Nothing at Blackstock—except the pressures of work—was keeping her from thinking about any of those things. It was the ghost and Melinda Wolfe off whose oddities thought seemed to slide like rain down a window. Janet was getting sleepy. I wonder, she thought, turning off the lamp and sliding back under the patchwork quilt her grandm
other had made, if I should sleep at home once a month, just to clear my mind.
A week later, on the eve of final exams, Janet and Tina had a birthday party for Molly.
They had found a local bakery, tolerant of college students, that would make a three-layer chocolate cake and write on the top, in red icing, "If it doesn't work, it's Physics." Molly was, in fact, scowling over her physics book when they marched in, singing, with the cake.
Thomas and Nick came behind them with the toy theater, which they were to quietly insinuate into Janet's closet until it was wanted. She had had to clean up the closet floor for this purpose, greatly astonishing Molly. "I can see rereading The Lord of the Rings instead of studying for finals," she had said, "but why clean your closet?"

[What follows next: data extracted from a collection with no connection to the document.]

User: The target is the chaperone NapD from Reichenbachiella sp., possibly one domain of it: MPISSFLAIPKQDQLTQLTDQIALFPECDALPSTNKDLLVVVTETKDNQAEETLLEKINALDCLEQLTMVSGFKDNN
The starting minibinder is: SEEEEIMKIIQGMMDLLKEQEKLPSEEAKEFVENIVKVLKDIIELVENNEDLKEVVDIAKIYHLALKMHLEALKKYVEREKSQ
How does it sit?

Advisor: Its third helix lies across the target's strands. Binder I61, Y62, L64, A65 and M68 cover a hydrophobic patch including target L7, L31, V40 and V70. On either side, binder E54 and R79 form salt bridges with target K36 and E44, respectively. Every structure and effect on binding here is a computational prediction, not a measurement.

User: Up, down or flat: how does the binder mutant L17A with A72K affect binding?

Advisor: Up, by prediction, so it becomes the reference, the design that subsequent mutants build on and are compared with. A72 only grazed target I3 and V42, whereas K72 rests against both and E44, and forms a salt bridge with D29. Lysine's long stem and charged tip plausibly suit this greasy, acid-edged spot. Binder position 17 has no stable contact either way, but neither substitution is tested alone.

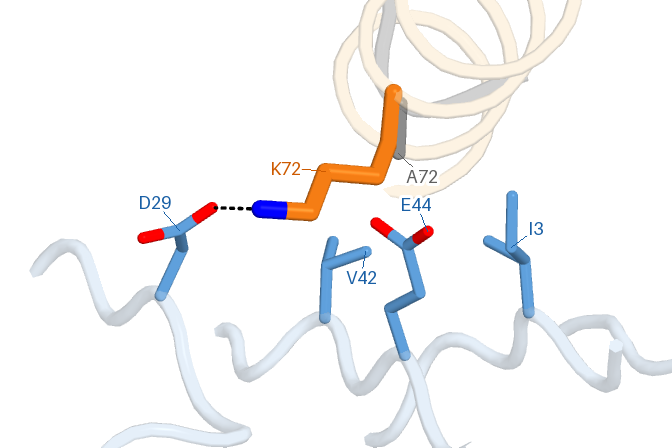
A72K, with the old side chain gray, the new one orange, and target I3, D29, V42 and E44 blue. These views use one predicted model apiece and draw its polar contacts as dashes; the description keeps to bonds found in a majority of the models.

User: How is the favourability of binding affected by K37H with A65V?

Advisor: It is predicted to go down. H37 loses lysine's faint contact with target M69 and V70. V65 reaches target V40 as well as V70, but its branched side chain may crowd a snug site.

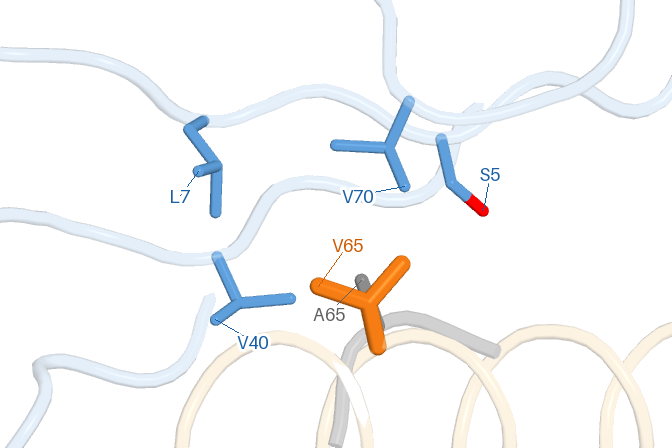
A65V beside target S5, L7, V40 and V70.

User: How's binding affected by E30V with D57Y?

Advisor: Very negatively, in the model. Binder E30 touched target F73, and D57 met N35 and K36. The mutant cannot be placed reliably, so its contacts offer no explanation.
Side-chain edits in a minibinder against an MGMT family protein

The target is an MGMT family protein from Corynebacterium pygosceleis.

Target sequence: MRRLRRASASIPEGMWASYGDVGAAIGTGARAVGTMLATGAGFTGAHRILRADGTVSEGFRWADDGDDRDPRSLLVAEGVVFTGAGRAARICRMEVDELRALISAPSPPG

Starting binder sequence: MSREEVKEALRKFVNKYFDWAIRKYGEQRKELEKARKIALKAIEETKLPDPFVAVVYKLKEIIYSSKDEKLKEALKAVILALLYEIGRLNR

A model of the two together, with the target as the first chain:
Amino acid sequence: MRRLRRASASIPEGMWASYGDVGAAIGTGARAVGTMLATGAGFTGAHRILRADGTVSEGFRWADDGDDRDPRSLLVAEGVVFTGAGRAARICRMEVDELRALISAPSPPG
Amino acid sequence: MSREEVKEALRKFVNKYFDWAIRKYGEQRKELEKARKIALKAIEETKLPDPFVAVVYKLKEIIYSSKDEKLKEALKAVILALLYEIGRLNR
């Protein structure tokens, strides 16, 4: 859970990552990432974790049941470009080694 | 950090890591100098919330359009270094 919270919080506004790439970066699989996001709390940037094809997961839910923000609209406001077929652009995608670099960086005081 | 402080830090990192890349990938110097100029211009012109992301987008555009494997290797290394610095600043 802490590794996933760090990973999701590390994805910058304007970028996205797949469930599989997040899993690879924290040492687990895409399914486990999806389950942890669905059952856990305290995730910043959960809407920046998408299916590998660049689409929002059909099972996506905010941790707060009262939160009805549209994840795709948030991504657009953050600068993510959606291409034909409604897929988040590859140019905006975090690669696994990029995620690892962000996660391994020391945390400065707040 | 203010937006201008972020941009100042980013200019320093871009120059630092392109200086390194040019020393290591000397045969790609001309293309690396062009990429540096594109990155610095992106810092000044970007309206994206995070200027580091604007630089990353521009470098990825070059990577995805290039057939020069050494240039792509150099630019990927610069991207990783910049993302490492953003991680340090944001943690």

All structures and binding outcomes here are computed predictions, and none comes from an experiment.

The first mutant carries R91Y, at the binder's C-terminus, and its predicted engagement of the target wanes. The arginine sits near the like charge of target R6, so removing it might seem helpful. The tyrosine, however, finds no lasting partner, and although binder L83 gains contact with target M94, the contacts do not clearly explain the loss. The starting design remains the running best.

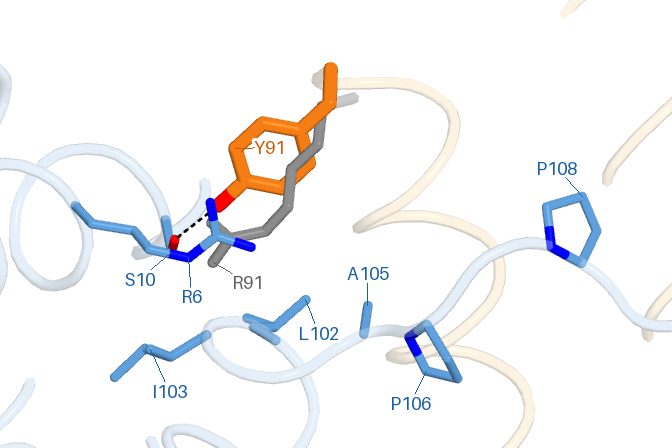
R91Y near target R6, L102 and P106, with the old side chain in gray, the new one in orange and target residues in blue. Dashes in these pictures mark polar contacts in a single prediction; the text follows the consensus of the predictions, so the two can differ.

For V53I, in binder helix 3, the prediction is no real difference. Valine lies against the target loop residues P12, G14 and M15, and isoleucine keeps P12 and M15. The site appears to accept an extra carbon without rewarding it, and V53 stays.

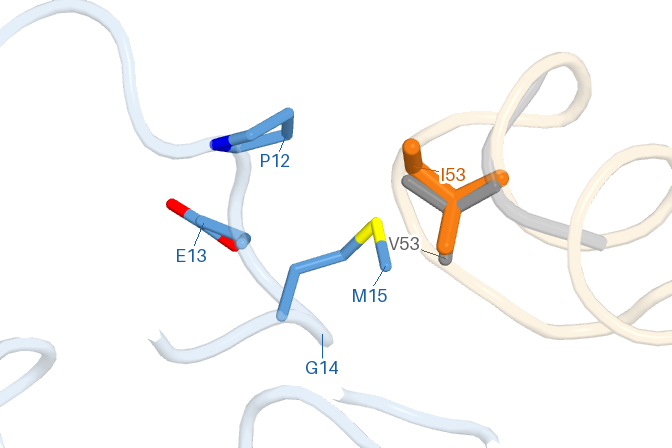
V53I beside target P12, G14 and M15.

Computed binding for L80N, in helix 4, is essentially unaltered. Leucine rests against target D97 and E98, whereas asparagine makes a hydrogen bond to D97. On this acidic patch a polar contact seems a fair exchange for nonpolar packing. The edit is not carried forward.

Now she lifted her head with great deliberation from her book and surveyed them all, Tina and Janet and Robin and Thomas and Nick, with as forbidding an expression as freckles and large blue eyes would allow. Janet had a sudden awful feeling that Molly did not like surprises. Then Molly grinned. "Lucky for you idiots I didn't decide to study in the library," she said; and flinging the despised physics book in the general direction of the sink, she bounced off the bed and blew out the candles on her cake.
Robin had already given her the necklace that morning; she was wearing it now, with a Grateful Dead T-shirt, having remarked in passing that it was a pity the Dead had not chosen lilies as their flower, since Janet's necklace would have been more becoming to the shirt as it was. She clearly had no expectation of any presents aside from the cake. Tina and Janet had left it to Thomas to decide when to bring the thing out of the closet, and he seemed in no hurry about it.
Tina handed Molly a long knife abstracted from the Food Service by Thomas, who was on financial aid and worked in Taylor, poor creature, five mornings a week. Molly used the point of the knife to pry off all the sugar roses, which she then distributed at mathematically exact locations around the cake. Everybody got one and a half of them.